*** Block opens ***
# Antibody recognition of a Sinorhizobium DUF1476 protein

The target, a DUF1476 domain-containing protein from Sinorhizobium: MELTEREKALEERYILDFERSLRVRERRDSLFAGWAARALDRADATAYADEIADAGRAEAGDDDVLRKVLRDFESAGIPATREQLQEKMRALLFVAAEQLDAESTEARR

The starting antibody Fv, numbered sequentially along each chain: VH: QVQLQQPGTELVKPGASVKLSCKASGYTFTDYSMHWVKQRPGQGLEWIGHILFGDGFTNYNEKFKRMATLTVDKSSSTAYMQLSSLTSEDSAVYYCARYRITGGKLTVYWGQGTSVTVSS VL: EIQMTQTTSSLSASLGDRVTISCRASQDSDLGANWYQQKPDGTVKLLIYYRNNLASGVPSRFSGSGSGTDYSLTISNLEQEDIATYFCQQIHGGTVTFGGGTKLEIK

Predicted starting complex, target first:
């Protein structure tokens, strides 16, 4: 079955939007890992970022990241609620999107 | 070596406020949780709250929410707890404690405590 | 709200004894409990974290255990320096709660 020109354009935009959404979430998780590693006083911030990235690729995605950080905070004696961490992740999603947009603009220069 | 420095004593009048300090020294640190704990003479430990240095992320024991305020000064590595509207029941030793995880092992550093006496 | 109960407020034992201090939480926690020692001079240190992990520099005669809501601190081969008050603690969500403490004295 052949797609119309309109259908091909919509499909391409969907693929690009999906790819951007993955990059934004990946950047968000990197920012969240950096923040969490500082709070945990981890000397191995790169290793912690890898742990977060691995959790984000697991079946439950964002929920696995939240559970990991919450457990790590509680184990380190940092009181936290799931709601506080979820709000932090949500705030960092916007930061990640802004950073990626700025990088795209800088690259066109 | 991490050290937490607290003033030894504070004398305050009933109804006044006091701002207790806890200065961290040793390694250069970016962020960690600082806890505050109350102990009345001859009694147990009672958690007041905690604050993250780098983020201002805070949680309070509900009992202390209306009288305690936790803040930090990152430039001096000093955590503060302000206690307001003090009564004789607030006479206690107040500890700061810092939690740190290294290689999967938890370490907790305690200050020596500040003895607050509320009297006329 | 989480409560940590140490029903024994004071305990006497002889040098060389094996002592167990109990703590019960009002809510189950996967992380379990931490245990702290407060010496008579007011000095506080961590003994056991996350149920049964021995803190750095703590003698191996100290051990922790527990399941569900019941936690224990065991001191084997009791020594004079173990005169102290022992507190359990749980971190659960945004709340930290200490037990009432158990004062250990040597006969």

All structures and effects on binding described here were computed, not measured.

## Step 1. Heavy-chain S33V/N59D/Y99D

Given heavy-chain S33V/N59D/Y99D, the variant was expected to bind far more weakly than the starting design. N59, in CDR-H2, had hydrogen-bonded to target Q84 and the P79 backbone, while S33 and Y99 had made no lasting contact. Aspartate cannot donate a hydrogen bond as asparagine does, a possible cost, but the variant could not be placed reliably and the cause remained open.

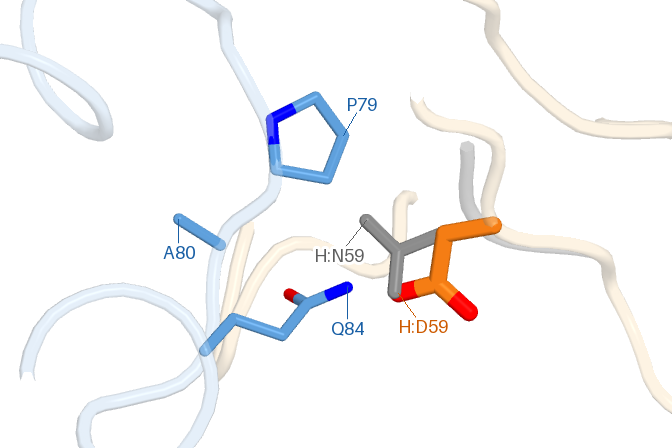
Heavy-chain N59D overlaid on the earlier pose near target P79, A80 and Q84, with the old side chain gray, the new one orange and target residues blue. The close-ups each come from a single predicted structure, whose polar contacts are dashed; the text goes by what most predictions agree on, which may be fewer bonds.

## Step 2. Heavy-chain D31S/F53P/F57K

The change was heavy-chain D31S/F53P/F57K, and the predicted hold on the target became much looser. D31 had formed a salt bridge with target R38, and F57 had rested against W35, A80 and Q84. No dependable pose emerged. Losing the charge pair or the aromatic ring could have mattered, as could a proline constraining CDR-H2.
*** Block closes ***
▶ **Try it**:
In the data above, which lines have "Sinorhizobium"? Report each of them.

▶ **Task solution**:
# Antibody recognition of a Sinorhizobium DUF1476 protein
The target, a DUF1476 domain-containing protein from Sinorhizobium: MELTEREKALEERYILDFERSLRVRERRDSLFAGWAARALDRADATAYADEIADAGRAEAGDDDVLRKVLRDFESAGIPATREQLQEKMRALLFVAAEQLDAESTEARR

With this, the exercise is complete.